***** Data supplied *****

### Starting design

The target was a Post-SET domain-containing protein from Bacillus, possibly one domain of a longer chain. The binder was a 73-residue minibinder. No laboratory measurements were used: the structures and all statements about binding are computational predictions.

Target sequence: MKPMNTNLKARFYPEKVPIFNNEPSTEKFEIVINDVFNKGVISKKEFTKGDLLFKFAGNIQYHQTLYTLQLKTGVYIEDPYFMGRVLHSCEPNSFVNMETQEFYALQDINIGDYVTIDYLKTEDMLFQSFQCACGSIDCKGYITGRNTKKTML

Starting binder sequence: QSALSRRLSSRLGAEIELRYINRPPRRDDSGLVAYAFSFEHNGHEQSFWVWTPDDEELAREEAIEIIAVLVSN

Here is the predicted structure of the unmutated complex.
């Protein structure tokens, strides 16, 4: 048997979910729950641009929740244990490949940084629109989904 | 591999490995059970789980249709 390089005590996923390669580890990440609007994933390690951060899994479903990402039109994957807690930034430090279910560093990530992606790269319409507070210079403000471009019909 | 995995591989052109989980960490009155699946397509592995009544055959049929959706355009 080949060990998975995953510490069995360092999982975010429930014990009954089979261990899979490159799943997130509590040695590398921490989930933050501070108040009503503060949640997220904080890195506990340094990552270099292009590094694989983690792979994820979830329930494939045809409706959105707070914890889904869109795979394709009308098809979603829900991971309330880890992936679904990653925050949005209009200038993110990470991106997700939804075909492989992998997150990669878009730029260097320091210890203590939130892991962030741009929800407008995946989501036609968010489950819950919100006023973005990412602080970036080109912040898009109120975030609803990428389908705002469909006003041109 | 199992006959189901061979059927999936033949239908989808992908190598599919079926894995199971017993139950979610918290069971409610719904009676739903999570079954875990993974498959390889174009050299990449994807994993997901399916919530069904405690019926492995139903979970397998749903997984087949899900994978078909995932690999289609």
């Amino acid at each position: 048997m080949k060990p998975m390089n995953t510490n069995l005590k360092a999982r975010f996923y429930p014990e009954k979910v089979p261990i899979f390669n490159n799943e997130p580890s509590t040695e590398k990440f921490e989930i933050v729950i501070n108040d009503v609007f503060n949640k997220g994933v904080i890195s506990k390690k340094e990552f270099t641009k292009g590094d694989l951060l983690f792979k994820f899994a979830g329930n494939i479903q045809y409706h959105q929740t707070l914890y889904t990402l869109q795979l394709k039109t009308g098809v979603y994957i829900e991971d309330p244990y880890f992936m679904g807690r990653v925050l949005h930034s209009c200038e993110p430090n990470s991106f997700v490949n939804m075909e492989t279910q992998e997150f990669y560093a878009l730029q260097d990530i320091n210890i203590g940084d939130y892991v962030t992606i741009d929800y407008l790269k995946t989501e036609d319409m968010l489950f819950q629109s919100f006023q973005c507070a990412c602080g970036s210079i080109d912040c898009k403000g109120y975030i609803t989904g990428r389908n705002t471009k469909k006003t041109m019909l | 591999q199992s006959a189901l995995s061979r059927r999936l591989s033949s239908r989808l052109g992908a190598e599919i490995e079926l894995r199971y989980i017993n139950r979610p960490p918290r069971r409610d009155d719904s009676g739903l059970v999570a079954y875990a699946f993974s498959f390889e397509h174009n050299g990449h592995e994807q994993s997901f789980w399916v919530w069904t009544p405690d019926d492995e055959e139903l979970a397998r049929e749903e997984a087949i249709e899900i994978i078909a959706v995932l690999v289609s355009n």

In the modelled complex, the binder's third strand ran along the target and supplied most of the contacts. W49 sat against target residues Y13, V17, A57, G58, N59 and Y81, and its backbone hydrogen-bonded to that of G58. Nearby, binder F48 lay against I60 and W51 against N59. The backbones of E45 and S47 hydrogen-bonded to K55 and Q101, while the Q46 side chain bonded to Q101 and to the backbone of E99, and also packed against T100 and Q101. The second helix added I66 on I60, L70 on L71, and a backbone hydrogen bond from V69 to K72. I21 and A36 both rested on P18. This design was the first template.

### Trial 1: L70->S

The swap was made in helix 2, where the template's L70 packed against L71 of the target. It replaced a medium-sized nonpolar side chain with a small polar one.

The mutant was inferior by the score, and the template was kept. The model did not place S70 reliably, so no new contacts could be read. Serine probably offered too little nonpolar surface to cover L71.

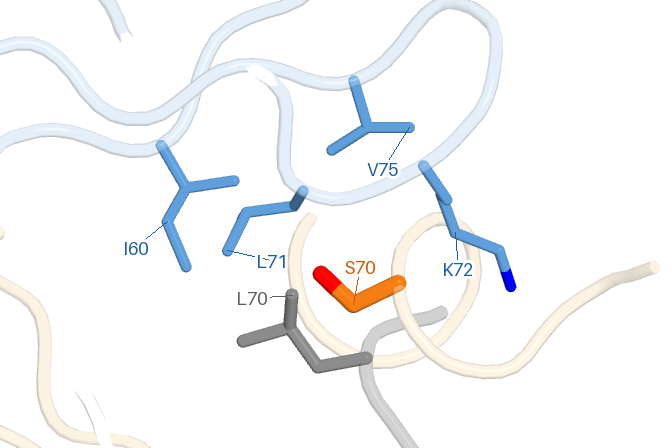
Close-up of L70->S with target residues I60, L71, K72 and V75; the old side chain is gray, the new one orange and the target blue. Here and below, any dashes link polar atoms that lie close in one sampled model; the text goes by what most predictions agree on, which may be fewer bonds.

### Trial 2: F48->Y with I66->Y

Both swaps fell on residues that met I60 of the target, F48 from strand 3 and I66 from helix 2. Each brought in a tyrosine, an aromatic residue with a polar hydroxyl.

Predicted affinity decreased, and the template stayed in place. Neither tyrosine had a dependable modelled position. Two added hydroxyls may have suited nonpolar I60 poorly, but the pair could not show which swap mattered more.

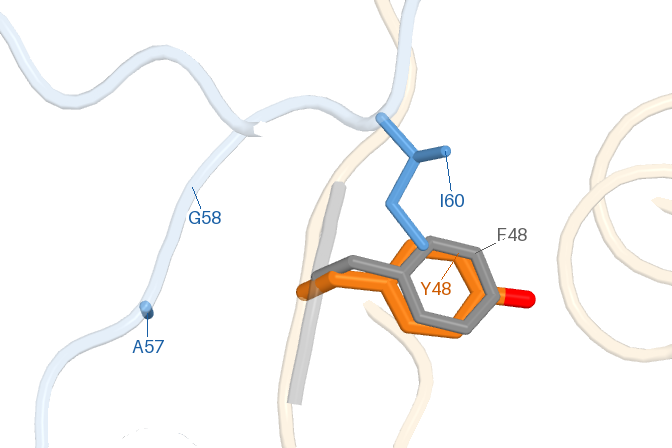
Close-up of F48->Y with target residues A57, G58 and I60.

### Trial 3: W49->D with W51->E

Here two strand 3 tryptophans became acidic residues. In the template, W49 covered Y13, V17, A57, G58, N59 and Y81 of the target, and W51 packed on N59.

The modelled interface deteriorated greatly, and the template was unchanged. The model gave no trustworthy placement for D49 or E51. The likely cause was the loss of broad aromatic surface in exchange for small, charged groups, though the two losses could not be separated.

*****

▶ _What is required_: Check each line of the records for "small" and copy the ones that contain it.

▶ _Problem solution_:
The swap was made in helix 2, where the template's L70 packed against L71 of the target. It replaced a medium-sized nonpolar side chain with a small polar one.
The modelled interface deteriorated greatly, and the template was unchanged. The model gave no trustworthy placement for D49 or E51. The likely cause was the loss of broad aromatic surface in exchange for small, charged groups, though the two losses could not be separated.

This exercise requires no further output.